Current governmental and journalistic critics of the film pretend that there exists and is available, settled knowledge about the role of torture and information extracted by it in the War on Terror. It is the nature of governments, however, to pretend to such knowledge, and of journalists, in thinking they have fulfilled their own mission, to believe they have determined it. Not so for art.
Since Gibney proclaims Bigelow and Boal to be “irresponsible,” he might benefit from considering what responsibility during wartime requires — for instance, that human responsibility must be conditioned on the knowledge of one’s own limits. We have to know our limits to know what we as individuals can and can’t do, in essence what we are and aren’t responsible for, and thereby free to act on. It follows that in not knowing the limits imposed on interrogators with regard to their recourse to torture, Bigelow and Boal as artists are not only acting responsibly in resorting to fictitiously shading in the empty spaces between known CIA activities and the fragmented information released officially by both the Bush and the Obama administrations. The filmmakers are also made more responsible by representing the Bush and Obama administrations precisely as those administrations had represented themselves at the times of their press conferences. Which translates to the American policy on coercive interrogation methods being decidedly pro-waterboarding under Bush-Cheney, and famously anti-waterboarding under Obama-Biden.
But even if Bigelow and Boal were the ones responsible for the discrepancies between the intelligence community’s activities and their depictions of that community in their film, their responsibility as artists is only to their art, not to the intelligence community or the government. The confusion lies within the journalists and the Senators who see the responsibility of artists to be the same as their own responsibilities. But the artist’s responsibility is not akin to those of the journalist or the Senator, whose commitment to the public is to report, or to legislate, morally. Yes, it would be good if the artist were morally and politically on the high road — and Bigelow and Boal are. But there is no requirement that art be honest, which is why Plato banishes the poets from his republic.
The New Yorker’s Jane Mayer has challenged the filmmaker’s with this question: “Can torture really be turned into morally neutral entertainment?” Responds Denson,
That’s not to say that Zero Dark Thirty is without moral and political implications. It is filled with them at every step and turn — including the scenes of waterboarding and other coercive methods of interrogation. What the filmmakers decline to do — yet what their critics demand of them — is deduce for the viewer what the final judgments regarding torture should be. … But that is what the art of democracies are supposed to do — allow us our diverse opinions even when they lead to discord. And that is the reason that both The Hurt Locker and Zero Dark Thirty avoid the pitfalls of propaganda that the film’s critics and the Senate Intelligence Committee seem to be calling for.
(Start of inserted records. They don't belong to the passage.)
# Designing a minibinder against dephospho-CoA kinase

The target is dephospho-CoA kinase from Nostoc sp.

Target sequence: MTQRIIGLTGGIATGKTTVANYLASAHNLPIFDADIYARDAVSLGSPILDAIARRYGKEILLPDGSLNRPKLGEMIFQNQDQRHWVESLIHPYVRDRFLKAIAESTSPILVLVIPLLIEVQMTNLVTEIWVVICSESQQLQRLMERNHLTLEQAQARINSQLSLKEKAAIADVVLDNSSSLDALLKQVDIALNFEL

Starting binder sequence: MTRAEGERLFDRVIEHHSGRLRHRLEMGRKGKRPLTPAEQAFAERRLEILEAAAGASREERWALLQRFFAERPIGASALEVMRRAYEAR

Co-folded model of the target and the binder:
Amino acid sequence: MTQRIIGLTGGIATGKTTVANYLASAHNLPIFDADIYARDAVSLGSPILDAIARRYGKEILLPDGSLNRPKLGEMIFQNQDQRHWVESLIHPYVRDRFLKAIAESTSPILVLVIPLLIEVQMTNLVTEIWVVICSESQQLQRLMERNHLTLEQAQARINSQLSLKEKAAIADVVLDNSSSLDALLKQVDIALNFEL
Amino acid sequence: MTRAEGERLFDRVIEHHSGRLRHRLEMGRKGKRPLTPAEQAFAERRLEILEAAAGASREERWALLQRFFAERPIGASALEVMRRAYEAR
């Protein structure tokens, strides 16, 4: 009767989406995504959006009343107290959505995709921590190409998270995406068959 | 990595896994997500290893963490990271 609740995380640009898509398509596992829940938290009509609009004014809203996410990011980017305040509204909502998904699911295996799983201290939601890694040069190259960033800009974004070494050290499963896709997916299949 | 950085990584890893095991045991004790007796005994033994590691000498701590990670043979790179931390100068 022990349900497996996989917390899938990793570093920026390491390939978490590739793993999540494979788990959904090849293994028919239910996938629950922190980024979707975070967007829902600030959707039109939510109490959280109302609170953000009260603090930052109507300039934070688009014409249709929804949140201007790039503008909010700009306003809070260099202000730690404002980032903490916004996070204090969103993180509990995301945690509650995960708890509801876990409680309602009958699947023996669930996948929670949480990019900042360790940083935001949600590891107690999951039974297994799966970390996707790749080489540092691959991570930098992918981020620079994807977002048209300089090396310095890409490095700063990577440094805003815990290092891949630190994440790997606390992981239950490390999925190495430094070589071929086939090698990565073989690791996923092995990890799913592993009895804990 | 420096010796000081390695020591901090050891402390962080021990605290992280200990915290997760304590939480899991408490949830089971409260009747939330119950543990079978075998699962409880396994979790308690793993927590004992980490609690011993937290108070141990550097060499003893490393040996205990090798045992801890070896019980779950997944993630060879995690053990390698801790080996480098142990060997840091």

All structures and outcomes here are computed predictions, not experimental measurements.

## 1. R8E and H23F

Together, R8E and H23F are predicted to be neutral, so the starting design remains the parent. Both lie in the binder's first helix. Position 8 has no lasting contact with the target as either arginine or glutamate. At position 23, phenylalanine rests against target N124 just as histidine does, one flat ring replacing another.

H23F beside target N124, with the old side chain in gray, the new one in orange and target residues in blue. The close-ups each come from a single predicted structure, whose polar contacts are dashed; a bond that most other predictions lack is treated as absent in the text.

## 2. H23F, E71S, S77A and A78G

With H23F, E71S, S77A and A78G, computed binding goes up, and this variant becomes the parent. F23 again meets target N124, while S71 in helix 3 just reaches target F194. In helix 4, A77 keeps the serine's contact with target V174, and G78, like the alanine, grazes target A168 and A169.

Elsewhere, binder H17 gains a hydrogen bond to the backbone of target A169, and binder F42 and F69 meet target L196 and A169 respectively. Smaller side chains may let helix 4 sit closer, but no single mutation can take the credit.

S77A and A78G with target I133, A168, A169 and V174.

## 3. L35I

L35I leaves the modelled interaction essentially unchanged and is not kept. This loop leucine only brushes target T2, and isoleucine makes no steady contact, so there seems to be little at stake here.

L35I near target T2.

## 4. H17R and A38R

Government officials and legislators, seeking the certification in art of their official version, and journalists desiring ratification by art of the fruits of their own work, wish to shape knowledge as objectively determined and settled. But what we claim to know – and where more so than in particle physics and clandestine warfare – is riddled with interstices. Beware of those who, without acknowledging doubt, seek to fill those interstices for us.
Bigelow in 2009 went on record in an interview with the New York Times‘ Manohla Dargis concerning her aim as a filmmaker of exposing how “fascism is very insidious, we reproduce it all the time,” not merely on the extreme right or left. It is Bigelow’s curtailment of her own manipulative impulses that resonates with the restraint that we read throughout Zero Dark Thirty.
Denson concludes by challenging, at the very least in principle, if not necessarily in fact, even the received version and reality of bin Laden’s death, which some many journalists, many of whom proved so uncritical and susceptible to official versions regarding Iraq and the War on Terror, nonetheless once again accept on so little evidence.
For the life of the sad red earth until now, I have resisted use of that favored bloggers’ shorthand, which I now employ for the first time.
Read the whole thing.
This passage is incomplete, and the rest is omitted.